Action item: For each line below that holds the string "steady", add one to a tally; report that tally alone.

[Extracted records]
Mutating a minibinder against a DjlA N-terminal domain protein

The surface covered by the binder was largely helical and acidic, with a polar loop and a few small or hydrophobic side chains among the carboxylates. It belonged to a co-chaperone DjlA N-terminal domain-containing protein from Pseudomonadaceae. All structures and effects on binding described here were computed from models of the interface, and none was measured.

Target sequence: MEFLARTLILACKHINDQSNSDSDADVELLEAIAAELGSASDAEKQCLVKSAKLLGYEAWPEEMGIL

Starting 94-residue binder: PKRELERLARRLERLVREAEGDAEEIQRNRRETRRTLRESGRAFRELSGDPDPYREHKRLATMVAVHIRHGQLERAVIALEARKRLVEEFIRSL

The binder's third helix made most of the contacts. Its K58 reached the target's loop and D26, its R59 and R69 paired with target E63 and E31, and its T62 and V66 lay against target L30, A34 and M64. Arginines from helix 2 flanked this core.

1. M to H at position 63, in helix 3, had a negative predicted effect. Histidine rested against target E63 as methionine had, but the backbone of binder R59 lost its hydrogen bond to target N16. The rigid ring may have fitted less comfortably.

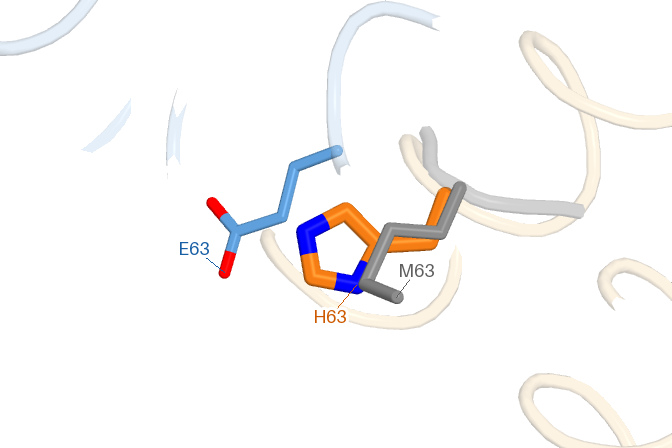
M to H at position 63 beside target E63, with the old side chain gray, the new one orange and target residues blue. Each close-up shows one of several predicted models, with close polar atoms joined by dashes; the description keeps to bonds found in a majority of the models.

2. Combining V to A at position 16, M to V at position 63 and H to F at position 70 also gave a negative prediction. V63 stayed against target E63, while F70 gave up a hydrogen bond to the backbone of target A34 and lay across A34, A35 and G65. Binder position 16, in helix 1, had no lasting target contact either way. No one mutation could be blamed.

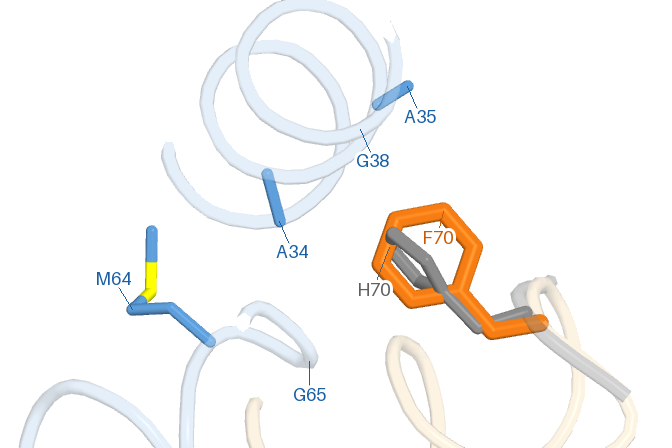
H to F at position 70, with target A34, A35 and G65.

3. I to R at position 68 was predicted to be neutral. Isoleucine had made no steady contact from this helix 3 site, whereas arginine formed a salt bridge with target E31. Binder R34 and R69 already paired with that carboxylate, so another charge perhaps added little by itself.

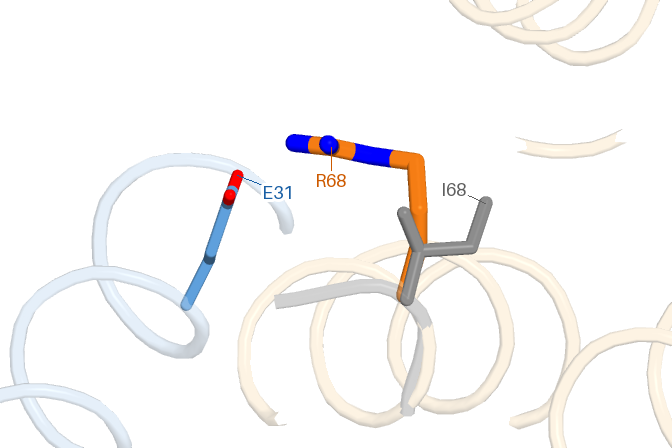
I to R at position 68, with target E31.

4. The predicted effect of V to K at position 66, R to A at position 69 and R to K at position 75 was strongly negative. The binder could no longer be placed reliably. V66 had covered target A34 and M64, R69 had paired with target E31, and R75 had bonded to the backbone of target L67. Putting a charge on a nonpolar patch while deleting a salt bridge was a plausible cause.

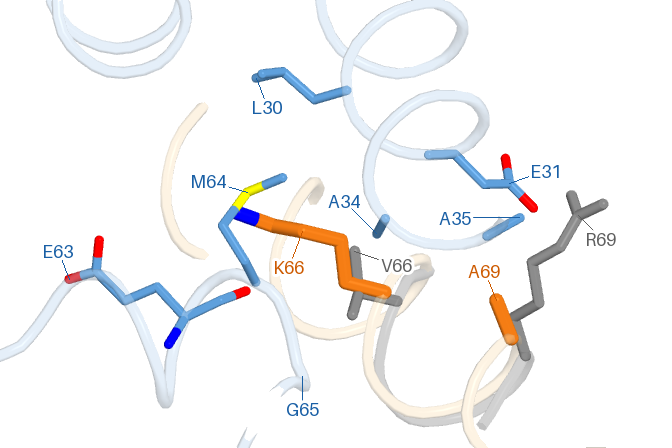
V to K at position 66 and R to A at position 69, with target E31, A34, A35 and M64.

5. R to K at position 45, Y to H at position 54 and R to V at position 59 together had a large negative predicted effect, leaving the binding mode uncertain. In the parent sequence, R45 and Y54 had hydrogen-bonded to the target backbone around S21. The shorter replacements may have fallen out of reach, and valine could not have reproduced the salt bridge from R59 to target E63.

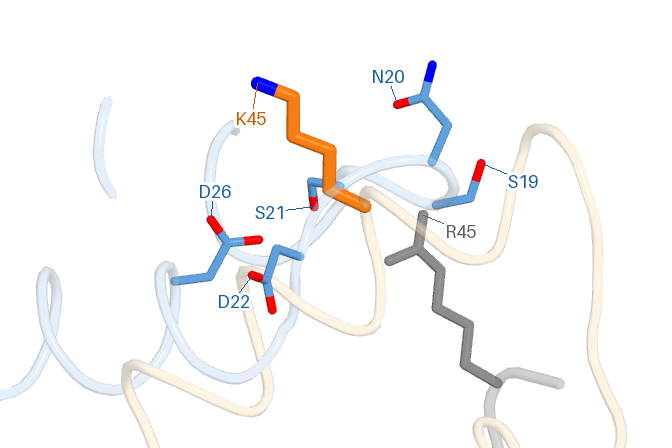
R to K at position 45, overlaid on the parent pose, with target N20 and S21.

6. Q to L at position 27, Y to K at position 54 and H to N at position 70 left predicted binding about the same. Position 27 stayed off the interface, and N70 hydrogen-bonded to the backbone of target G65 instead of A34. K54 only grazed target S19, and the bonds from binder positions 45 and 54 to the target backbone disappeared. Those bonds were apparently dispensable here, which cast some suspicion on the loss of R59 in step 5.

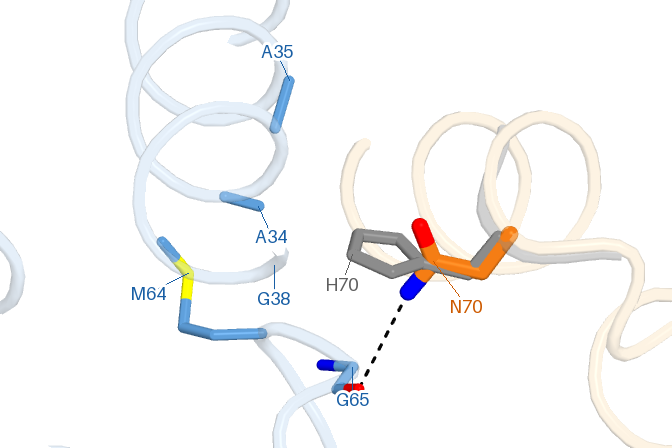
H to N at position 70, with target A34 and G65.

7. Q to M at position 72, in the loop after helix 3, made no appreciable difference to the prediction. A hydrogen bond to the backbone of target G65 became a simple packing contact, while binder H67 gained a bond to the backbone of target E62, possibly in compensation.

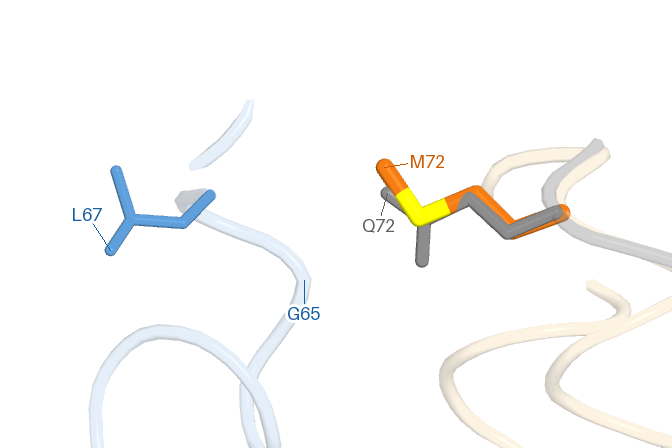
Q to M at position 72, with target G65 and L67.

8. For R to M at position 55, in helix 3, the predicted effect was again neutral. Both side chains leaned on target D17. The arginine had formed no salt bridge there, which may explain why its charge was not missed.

---

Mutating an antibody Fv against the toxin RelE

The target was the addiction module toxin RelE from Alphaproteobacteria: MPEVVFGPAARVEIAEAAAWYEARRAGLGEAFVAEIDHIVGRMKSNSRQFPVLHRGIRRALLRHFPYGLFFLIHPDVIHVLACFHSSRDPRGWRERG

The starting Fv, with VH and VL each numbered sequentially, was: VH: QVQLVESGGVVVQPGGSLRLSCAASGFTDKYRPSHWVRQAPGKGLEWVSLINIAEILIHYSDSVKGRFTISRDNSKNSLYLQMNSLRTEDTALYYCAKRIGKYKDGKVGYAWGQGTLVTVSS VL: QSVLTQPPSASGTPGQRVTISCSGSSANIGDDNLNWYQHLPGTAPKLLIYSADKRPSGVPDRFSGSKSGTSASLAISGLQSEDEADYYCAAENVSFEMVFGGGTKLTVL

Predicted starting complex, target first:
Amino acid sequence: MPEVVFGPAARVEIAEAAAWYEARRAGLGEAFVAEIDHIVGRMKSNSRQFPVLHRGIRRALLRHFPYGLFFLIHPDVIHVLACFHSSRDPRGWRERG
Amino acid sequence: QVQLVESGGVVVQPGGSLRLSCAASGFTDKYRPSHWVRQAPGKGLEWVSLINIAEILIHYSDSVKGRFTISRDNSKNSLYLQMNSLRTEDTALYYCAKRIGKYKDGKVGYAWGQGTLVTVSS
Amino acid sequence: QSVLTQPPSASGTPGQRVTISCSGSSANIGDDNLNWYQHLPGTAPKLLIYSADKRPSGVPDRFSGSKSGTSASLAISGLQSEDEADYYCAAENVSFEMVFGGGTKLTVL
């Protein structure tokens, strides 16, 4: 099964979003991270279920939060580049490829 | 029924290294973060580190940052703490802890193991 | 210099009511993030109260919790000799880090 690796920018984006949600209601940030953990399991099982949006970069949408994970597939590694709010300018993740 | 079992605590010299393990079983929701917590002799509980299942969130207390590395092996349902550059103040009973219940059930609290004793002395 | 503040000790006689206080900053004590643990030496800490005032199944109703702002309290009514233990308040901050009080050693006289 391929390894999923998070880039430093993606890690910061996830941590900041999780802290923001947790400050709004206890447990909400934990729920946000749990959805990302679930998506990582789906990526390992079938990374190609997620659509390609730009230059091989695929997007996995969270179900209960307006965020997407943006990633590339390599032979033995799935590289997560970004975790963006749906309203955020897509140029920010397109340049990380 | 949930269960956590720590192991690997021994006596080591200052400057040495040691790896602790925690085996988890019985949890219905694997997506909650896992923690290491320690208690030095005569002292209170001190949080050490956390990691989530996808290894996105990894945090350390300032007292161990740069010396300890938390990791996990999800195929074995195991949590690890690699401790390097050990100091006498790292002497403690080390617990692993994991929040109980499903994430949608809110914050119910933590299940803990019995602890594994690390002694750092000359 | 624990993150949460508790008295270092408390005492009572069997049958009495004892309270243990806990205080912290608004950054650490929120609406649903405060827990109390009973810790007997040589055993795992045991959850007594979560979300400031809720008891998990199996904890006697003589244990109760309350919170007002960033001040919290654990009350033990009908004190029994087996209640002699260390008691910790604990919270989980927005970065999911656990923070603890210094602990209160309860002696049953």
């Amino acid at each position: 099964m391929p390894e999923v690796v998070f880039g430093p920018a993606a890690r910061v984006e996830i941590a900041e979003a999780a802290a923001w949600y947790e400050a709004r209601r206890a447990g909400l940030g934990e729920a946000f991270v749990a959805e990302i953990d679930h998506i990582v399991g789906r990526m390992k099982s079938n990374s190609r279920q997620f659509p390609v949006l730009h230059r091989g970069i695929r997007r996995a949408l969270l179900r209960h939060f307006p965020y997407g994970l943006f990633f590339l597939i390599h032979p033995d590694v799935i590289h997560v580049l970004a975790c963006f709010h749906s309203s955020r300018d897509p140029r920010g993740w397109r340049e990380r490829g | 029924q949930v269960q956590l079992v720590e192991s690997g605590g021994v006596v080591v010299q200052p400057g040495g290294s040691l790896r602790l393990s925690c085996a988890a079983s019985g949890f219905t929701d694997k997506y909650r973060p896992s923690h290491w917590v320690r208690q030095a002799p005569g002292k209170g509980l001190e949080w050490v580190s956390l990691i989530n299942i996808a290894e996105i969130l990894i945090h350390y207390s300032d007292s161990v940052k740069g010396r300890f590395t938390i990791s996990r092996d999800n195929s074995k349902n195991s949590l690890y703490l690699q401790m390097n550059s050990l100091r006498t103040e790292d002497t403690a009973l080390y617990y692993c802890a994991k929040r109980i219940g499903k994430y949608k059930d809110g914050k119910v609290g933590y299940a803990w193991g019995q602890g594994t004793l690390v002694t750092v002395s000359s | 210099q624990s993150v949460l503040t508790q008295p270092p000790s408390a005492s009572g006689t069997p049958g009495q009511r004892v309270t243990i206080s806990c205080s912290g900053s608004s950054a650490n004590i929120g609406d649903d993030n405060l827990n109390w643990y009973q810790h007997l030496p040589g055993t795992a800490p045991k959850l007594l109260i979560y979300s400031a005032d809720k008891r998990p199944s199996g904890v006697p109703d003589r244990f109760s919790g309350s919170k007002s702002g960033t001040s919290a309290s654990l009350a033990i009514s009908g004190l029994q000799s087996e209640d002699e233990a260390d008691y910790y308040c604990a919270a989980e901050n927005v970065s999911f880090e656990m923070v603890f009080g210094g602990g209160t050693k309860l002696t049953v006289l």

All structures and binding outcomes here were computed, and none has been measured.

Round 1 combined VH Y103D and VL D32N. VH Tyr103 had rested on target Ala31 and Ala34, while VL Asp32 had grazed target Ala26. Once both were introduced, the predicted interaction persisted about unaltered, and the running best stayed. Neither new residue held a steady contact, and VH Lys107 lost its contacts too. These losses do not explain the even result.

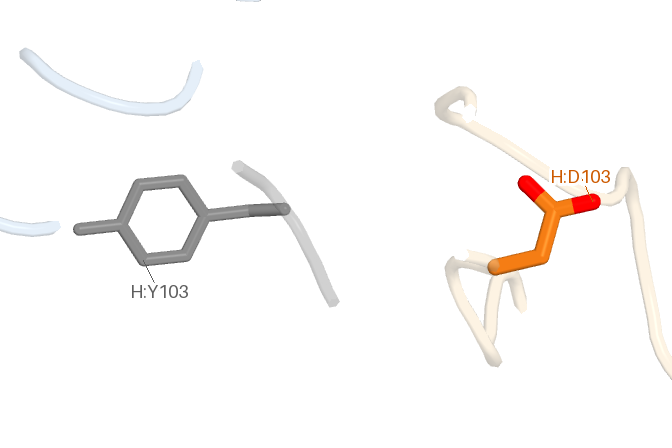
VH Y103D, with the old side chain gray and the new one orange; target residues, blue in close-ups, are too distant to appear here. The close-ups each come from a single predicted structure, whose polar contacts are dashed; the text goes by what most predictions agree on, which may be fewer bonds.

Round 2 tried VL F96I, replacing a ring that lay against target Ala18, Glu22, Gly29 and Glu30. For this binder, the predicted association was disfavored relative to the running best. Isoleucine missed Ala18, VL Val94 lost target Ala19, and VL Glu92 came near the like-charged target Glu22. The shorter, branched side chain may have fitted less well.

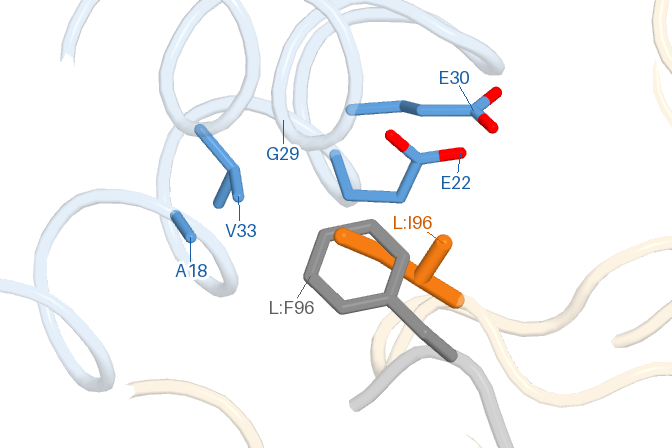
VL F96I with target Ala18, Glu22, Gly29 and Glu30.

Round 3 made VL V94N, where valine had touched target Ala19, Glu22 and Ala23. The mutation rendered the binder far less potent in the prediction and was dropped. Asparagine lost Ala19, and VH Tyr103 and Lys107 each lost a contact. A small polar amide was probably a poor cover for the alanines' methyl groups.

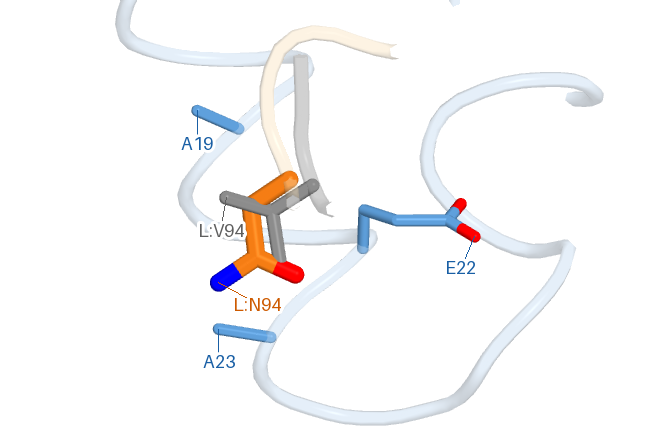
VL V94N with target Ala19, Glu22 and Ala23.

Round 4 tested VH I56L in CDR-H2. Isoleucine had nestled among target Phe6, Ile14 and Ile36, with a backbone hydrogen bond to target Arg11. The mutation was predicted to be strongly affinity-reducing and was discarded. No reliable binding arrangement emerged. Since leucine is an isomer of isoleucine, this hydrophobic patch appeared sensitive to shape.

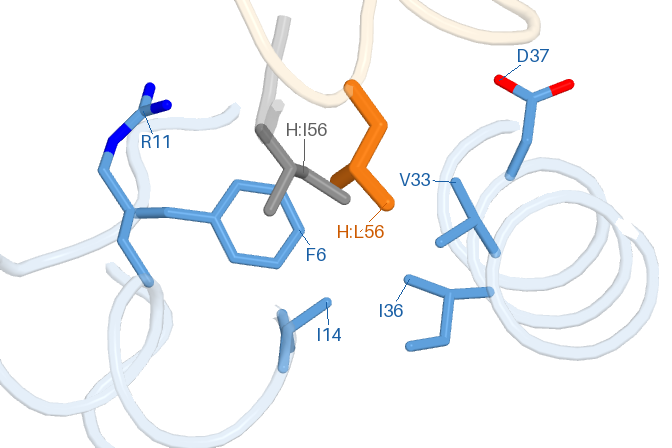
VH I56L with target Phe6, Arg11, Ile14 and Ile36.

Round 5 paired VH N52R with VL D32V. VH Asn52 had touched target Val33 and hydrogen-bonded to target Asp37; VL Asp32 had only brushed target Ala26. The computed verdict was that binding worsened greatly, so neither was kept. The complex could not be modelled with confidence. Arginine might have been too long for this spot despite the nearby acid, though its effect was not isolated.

Solution: 2